*** RECORDS SUPPLIED ***
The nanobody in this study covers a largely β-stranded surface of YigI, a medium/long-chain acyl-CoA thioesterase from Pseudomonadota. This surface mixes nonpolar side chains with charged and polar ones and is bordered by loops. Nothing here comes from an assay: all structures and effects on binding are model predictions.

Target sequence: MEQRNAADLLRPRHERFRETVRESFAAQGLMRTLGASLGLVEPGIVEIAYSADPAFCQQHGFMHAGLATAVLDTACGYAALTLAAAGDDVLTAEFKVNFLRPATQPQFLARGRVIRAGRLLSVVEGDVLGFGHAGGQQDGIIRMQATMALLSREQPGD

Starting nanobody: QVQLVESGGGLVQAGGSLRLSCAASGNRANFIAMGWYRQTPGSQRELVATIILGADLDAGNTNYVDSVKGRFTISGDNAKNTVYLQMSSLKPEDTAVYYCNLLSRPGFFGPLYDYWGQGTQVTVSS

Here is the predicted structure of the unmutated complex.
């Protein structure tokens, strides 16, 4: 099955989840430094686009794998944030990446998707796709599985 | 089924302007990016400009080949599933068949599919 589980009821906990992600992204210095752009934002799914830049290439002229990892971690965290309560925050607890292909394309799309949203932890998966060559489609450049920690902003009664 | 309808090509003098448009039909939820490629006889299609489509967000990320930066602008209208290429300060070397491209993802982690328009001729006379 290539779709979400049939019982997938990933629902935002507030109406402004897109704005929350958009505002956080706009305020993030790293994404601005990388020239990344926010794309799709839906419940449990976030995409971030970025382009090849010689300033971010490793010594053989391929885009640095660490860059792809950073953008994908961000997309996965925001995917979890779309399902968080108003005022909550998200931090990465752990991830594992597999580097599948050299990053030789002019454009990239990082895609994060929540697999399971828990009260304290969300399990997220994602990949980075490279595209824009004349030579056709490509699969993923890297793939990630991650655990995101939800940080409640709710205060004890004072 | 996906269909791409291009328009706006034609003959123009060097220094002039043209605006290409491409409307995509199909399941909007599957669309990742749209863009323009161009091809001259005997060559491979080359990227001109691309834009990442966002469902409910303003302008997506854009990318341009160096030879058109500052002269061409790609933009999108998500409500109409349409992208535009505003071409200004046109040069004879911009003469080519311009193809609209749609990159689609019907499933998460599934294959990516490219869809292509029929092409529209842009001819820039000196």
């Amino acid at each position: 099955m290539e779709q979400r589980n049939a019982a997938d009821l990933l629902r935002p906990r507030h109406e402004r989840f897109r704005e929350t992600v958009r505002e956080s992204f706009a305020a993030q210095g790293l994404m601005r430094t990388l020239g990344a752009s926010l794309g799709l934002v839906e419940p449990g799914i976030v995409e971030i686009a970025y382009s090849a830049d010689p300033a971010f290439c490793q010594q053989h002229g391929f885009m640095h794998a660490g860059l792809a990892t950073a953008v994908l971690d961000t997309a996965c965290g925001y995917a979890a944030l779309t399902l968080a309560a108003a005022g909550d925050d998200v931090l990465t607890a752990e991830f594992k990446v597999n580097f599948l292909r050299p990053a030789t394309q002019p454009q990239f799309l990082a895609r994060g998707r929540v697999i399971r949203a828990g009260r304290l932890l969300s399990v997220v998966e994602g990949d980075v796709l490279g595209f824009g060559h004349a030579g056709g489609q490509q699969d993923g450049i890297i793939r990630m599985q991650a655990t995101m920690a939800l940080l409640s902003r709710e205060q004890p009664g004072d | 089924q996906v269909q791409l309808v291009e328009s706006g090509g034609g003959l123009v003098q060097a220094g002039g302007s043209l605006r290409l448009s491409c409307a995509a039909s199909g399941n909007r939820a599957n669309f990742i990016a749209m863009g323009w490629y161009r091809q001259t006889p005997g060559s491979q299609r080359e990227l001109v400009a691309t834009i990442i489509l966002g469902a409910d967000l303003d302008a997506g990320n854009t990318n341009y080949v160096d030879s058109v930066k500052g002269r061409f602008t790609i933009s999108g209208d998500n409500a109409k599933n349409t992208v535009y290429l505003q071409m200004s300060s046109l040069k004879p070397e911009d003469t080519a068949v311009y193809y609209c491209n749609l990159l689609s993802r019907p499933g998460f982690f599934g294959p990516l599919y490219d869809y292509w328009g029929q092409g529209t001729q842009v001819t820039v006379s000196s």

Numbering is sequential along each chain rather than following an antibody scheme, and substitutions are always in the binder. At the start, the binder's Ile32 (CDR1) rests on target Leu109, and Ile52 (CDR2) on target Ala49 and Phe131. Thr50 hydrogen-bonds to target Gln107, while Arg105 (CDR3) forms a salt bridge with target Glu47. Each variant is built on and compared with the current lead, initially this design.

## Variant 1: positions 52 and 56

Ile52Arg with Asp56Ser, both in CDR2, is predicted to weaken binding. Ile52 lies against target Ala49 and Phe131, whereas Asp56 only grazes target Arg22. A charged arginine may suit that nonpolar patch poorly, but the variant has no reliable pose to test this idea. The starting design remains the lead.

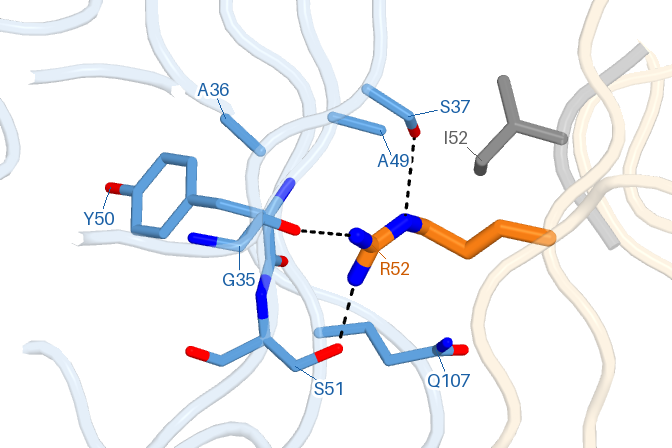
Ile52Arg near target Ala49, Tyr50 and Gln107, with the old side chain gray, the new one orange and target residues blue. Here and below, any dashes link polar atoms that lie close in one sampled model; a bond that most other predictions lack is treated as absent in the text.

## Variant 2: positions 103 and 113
*** End of RECORDS SUPPLIED ***
**WHAT THIS TASK INVOLVES**
Your copy should match the listing exactly, apart from the pictures it leaves out.

**SOLUTION TO THE PROBLEM**
The nanobody in this study covers a largely β-stranded surface of YigI, a medium/long-chain acyl-CoA thioesterase from Pseudomonadota. This surface mixes nonpolar side chains with charged and polar ones and is bordered by loops. Nothing here comes from an assay: all structures and effects on binding are model predictions.

Target sequence: MEQRNAADLLRPRHERFRETVRESFAAQGLMRTLGASLGLVEPGIVEIAYSADPAFCQQHGFMHAGLATAVLDTACGYAALTLAAAGDDVLTAEFKVNFLRPATQPQFLARGRVIRAGRLLSVVEGDVLGFGHAGGQQDGIIRMQATMALLSREQPGD

Starting nanobody: QVQLVESGGGLVQAGGSLRLSCAASGNRANFIAMGWYRQTPGSQRELVATIILGADLDAGNTNYVDSVKGRFTISGDNAKNTVYLQMSSLKPEDTAVYYCNLLSRPGFFGPLYDYWGQGTQVTVSS

Here is the predicted structure of the unmutated complex.
């Protein structure tokens, strides 16, 4: 099955989840430094686009794998944030990446998707796709599985 | 089924302007990016400009080949599933068949599919 589980009821906990992600992204210095752009934002799914830049290439002229990892971690965290309560925050607890292909394309799309949203932890998966060559489609450049920690902003009664 | 309808090509003098448009039909939820490629006889299609489509967000990320930066602008209208290429300060070397491209993802982690328009001729006379 290539779709979400049939019982997938990933629902935002507030109406402004897109704005929350958009505002956080706009305020993030790293994404601005990388020239990344926010794309799709839906419940449990976030995409971030970025382009090849010689300033971010490793010594053989391929885009640095660490860059792809950073953008994908961000997309996965925001995917979890779309399902968080108003005022909550998200931090990465752990991830594992597999580097599948050299990053030789002019454009990239990082895609994060929540697999399971828990009260304290969300399990997220994602990949980075490279595209824009004349030579056709490509699969993923890297793939990630991650655990995101939800940080409640709710205060004890004072 | 996906269909791409291009328009706006034609003959123009060097220094002039043209605006290409491409409307995509199909399941909007599957669309990742749209863009323009161009091809001259005997060559491979080359990227001109691309834009990442966002469902409910303003302008997506854009990318341009160096030879058109500052002269061409790609933009999108998500409500109409349409992208535009505003071409200004046109040069004879911009003469080519311009193809609209749609990159689609019907499933998460599934294959990516490219869809292509029929092409529209842009001819820039000196």
């Amino acid at each position: 099955m290539e779709q979400r589980n049939a019982a997938d009821l990933l629902r935002p906990r507030h109406e402004r989840f897109r704005e929350t992600v958009r505002e956080s992204f706009a305020a993030q210095g790293l994404m601005r430094t990388l020239g990344a752009s926010l794309g799709l934002v839906e419940p449990g799914i976030v995409e971030i686009a970025y382009s090849a830049d010689p300033a971010f290439c490793q010594q053989h002229g391929f885009m640095h794998a660490g860059l792809a990892t950073a953008v994908l971690d961000t997309a996965c965290g925001y995917a979890a944030l779309t399902l968080a309560a108003a005022g909550d925050d998200v931090l990465t607890a752990e991830f594992k990446v597999n580097f599948l292909r050299p990053a030789t394309q002019p454009q990239f799309l990082a895609r994060g998707r929540v697999i399971r949203a828990g009260r304290l932890l969300s399990v997220v998966e994602g990949d980075v796709l490279g595209f824009g060559h004349a030579g056709g489609q490509q699969d993923g450049i890297i793939r990630m599985q991650a655990t995101m920690a939800l940080l409640s902003r709710e205060q004890p009664g004072d | 089924q996906v269909q791409l309808v291009e328009s706006g090509g034609g003959l123009v003098q060097a220094g002039g302007s043209l605006r290409l448009s491409c409307a995509a039909s199909g399941n909007r939820a599957n669309f990742i990016a749209m863009g323009w490629y161009r091809q001259t006889p005997g060559s491979q299609r080359e990227l001109v400009a691309t834009i990442i489509l966002g469902a409910d967000l303003d302008a997506g990320n854009t990318n341009y080949v160096d030879s058109v930066k500052g002269r061409f602008t790609i933009s999108g209208d998500n409500a109409k599933n349409t992208v535009y290429l505003q071409m200004s300060s046109l040069k004879p070397e911009d003469t080519a068949v311009y193809y609209c491209n749609l990159l689609s993802r019907p499933g998460f982690f599934g294959p990516l599919y490219d869809y292509w328009g029929q092409g529209t001729q842009v001819t820039v006379s000196s």

Numbering is sequential along each chain rather than following an antibody scheme, and substitutions are always in the binder. At the start, the binder's Ile32 (CDR1) rests on target Leu109, and Ile52 (CDR2) on target Ala49 and Phe131. Thr50 hydrogen-bonds to target Gln107, while Arg105 (CDR3) forms a salt bridge with target Glu47. Each variant is built on and compared with the current lead, initially this design.

## Variant 1: positions 52 and 56

Ile52Arg with Asp56Ser, both in CDR2, is predicted to weaken binding. Ile52 lies against target Ala49 and Phe131, whereas Asp56 only grazes target Arg22. A charged arginine may suit that nonpolar patch poorly, but the variant has no reliable pose to test this idea. The starting design remains the lead.

Ile52Arg near target Ala49, Tyr50 and Gln107, with the old side chain gray, the new one orange and target residues blue. Here and below, any dashes link polar atoms that lie close in one sampled model; a bond that most other predictions lack is treated as absent in the text.

## Variant 2: positions 103 and 113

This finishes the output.